(Provided entries begins)

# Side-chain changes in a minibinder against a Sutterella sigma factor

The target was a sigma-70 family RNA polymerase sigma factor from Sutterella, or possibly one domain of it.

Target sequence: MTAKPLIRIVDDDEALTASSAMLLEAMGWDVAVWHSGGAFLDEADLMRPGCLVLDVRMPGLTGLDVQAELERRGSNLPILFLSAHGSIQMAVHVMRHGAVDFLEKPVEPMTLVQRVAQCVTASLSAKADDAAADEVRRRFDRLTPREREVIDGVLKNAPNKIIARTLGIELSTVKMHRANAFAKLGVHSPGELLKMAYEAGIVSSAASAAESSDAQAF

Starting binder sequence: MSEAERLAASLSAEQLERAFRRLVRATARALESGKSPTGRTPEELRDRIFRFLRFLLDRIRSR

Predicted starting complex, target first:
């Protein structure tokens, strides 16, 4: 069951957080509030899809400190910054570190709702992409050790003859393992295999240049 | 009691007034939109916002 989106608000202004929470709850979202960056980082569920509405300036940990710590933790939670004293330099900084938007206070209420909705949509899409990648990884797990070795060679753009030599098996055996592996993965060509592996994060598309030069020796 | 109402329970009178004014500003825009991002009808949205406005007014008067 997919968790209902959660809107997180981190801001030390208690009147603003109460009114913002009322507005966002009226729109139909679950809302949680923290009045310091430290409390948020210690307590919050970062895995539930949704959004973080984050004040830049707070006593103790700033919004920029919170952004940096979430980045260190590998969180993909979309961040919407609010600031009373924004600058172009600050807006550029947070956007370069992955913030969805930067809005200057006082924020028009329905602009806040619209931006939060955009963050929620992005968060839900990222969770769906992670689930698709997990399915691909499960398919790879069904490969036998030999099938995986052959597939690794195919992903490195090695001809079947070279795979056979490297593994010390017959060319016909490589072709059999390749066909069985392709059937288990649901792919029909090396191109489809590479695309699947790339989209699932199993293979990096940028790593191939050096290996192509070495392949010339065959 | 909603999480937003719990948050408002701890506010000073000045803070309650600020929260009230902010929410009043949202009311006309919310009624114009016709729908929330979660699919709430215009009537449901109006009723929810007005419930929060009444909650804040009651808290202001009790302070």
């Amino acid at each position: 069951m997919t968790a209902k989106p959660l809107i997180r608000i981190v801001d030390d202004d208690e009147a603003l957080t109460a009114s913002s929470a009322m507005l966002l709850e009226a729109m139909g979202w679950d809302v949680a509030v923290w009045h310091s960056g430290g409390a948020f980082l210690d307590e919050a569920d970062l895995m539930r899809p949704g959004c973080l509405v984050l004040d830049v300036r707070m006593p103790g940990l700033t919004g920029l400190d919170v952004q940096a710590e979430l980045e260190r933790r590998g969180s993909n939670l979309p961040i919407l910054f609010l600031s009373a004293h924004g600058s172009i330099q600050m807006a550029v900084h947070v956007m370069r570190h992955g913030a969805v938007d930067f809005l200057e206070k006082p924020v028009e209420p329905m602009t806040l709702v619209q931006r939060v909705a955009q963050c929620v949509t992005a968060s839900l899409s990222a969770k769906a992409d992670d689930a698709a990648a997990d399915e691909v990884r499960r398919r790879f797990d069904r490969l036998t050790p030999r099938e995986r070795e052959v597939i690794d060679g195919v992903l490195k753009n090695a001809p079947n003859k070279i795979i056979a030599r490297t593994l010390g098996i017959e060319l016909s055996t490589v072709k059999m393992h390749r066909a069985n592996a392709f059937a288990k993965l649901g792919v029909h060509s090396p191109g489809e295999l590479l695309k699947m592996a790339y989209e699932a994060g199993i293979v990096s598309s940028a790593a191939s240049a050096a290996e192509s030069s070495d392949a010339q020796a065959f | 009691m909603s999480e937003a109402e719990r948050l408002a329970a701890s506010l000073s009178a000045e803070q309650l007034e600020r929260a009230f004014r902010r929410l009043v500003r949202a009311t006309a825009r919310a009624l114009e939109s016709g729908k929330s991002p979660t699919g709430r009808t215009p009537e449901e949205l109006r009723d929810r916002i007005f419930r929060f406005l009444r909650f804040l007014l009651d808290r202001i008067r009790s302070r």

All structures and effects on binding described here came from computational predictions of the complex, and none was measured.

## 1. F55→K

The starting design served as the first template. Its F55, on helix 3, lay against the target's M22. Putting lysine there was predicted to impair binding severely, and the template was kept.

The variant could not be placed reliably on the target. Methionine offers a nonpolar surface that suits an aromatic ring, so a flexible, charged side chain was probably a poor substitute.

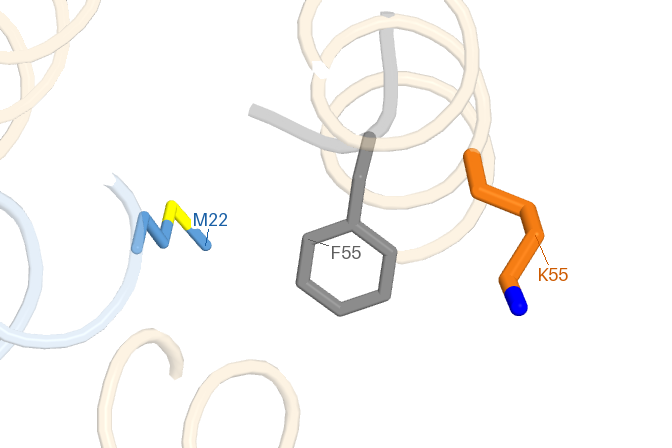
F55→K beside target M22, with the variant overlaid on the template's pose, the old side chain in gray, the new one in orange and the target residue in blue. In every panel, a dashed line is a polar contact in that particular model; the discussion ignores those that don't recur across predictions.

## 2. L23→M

(Provided entries ends)

» **Requirement**: Every line that contains the string "sequence" should be returned from the data.

» **Expected answer**:
Target sequence: MTAKPLIRIVDDDEALTASSAMLLEAMGWDVAVWHSGGAFLDEADLMRPGCLVLDVRMPGLTGLDVQAELERRGSNLPILFLSAHGSIQMAVHVMRHGAVDFLEKPVEPMTLVQRVAQCVTASLSAKADDAAADEVRRRFDRLTPREREVIDGVLKNAPNKIIARTLGIELSTVKMHRANAFAKLGVHSPGELLKMAYEAGIVSSAASAAESSDAQAF
Starting binder sequence: MSEAERLAASLSAEQLERAFRRLVRATARALESGKSPTGRTPEELRDRIFRFLRFLLDRIRSR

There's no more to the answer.